[Saved entries]
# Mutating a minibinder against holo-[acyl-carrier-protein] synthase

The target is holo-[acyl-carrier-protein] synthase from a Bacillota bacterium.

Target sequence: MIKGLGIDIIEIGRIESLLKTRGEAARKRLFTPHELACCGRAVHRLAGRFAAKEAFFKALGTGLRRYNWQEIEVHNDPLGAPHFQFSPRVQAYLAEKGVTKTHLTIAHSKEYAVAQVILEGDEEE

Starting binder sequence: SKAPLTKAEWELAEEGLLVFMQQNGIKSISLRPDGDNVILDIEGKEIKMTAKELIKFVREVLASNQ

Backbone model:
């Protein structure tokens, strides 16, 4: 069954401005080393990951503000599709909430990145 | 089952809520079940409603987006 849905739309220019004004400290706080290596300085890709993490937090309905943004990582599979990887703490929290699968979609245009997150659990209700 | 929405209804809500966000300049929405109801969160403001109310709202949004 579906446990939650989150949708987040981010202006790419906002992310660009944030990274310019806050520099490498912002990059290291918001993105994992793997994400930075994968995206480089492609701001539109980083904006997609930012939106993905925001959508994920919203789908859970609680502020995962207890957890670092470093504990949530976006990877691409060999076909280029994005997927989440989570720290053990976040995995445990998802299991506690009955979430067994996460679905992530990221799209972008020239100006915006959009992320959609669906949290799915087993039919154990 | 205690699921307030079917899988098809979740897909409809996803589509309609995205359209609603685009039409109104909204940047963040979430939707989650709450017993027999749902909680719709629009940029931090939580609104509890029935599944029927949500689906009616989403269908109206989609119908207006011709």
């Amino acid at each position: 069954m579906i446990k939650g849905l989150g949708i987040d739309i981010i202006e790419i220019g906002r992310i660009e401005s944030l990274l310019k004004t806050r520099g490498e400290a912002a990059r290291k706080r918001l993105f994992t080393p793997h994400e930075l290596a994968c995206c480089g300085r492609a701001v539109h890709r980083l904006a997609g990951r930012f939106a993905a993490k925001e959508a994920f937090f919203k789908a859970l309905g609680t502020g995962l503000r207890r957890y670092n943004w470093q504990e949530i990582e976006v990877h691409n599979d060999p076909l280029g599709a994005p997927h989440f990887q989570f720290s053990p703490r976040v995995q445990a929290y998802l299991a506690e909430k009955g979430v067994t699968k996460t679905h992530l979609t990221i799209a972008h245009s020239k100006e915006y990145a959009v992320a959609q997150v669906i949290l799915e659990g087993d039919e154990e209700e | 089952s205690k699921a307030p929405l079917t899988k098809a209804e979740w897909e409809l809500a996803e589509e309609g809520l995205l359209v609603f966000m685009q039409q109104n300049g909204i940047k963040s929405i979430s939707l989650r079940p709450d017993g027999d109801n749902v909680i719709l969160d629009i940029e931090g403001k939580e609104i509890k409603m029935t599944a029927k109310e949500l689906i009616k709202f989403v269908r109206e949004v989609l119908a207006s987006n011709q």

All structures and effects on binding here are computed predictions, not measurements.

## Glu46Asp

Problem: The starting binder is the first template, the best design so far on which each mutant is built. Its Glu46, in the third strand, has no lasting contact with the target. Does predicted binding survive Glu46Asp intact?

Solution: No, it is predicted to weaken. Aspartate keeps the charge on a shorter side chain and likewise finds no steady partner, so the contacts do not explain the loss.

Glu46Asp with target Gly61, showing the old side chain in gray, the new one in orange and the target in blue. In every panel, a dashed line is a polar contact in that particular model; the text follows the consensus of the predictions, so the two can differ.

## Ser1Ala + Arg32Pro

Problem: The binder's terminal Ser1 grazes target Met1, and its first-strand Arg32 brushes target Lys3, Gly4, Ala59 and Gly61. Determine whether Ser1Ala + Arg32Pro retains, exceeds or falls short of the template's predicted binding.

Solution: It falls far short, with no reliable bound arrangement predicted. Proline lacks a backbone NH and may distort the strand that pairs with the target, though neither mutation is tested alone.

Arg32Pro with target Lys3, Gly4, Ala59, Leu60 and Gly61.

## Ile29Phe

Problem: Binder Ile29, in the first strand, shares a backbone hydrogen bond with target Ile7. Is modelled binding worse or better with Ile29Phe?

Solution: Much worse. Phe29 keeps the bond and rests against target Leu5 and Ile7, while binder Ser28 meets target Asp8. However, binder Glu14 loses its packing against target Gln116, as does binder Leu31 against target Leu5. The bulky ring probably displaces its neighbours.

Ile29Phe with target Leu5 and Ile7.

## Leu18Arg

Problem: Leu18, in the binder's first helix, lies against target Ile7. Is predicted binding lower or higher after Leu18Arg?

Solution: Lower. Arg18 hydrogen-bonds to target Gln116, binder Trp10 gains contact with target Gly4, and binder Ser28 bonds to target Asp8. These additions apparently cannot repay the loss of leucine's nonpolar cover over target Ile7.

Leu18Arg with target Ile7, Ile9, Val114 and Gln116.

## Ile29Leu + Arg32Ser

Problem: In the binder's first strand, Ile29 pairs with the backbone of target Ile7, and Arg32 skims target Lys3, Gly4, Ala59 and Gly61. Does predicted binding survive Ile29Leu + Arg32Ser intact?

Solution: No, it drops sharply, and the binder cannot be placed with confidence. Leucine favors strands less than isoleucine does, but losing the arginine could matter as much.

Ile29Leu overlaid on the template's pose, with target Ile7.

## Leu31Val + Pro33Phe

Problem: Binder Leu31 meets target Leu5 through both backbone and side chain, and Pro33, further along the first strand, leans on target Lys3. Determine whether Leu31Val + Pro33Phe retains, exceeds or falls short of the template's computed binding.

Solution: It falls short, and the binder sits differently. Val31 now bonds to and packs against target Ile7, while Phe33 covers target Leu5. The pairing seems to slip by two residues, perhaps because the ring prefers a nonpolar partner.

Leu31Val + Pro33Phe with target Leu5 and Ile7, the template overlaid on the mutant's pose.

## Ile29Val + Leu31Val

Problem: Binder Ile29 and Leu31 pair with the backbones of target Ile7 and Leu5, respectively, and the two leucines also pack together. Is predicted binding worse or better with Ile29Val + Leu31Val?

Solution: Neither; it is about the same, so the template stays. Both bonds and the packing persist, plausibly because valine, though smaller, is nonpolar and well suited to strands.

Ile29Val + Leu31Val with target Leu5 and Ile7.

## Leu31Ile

==

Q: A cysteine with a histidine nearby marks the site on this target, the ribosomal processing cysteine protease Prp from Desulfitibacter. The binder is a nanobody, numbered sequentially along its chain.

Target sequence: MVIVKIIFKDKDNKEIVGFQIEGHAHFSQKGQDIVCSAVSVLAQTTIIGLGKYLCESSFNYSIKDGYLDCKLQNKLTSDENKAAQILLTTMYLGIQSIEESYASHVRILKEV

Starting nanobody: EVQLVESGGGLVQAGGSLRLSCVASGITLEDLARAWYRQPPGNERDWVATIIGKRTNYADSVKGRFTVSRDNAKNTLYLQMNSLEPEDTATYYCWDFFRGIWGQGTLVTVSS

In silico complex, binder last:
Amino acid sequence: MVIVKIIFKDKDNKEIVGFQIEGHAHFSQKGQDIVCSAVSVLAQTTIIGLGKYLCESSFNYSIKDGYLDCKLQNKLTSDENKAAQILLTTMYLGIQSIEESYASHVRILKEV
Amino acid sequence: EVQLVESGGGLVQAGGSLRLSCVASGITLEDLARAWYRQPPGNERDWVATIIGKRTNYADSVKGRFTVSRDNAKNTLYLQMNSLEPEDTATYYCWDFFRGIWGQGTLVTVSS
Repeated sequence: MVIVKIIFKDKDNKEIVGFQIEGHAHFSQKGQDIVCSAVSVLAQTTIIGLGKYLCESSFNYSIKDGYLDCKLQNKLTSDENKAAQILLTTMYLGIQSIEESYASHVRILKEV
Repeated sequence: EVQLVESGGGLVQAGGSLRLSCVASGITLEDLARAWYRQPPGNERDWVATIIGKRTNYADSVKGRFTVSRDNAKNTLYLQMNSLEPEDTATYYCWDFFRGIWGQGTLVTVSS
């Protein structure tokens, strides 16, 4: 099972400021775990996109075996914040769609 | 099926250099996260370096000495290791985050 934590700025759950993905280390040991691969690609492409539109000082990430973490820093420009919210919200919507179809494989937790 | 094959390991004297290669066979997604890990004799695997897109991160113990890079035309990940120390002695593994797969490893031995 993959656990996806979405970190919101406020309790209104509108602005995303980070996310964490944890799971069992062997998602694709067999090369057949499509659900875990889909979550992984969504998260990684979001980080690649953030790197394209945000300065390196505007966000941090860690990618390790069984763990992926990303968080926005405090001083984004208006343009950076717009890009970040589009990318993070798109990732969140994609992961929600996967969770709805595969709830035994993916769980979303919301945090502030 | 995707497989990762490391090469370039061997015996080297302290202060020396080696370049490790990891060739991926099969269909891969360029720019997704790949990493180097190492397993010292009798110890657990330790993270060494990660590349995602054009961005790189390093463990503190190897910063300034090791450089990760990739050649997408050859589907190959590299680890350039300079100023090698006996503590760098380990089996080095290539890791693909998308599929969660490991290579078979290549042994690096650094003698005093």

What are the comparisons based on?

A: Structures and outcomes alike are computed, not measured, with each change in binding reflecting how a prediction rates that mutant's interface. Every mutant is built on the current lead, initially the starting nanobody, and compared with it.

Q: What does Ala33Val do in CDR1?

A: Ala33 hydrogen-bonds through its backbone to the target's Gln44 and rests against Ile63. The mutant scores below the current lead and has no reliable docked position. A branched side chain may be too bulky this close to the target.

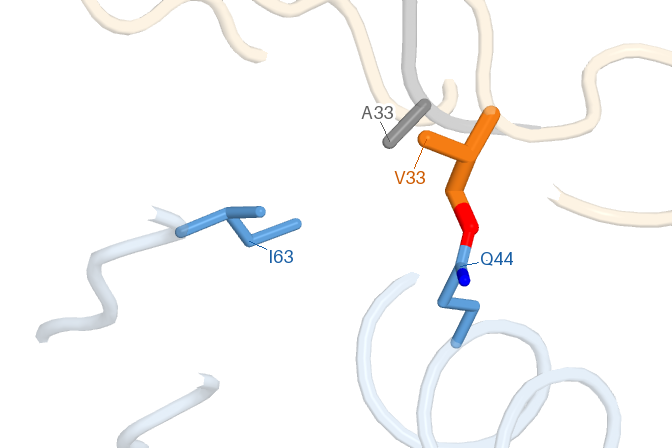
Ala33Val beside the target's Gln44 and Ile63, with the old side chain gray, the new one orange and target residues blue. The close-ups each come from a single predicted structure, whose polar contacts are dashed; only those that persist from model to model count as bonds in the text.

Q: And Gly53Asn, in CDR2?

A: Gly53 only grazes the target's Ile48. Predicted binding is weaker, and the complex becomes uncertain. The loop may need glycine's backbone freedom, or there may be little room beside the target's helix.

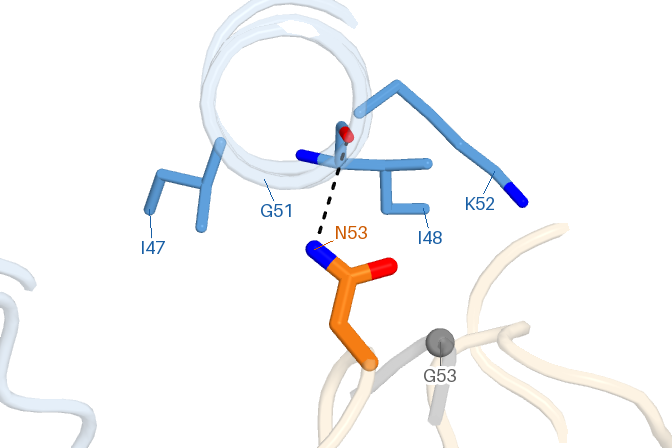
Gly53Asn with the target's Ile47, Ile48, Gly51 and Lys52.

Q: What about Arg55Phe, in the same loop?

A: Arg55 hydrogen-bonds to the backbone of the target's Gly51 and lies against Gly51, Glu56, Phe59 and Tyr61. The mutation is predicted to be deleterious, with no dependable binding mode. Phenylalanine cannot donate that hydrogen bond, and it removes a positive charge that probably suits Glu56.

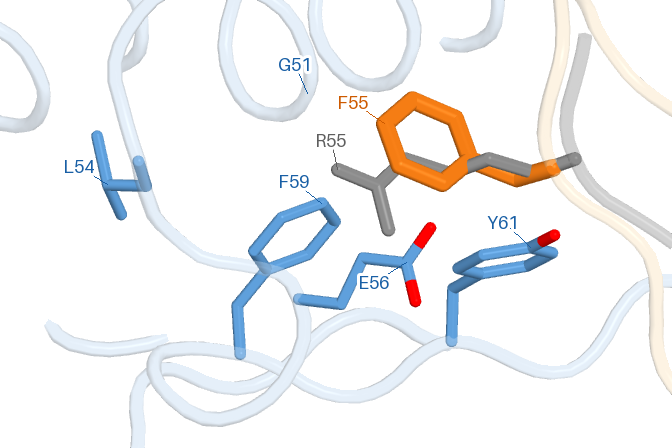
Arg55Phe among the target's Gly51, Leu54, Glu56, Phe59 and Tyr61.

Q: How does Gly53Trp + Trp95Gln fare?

• _Aim of the exercise_: The answer is each line from the entries above in which the word "same" occurs.

• _Written solution_:
Solution: Neither; it is about the same, so the template stays. Both bonds and the packing persist, plausibly because valine, though smaller, is nonpolar and well suited to strands.
Q: What about Arg55Phe, in the same loop?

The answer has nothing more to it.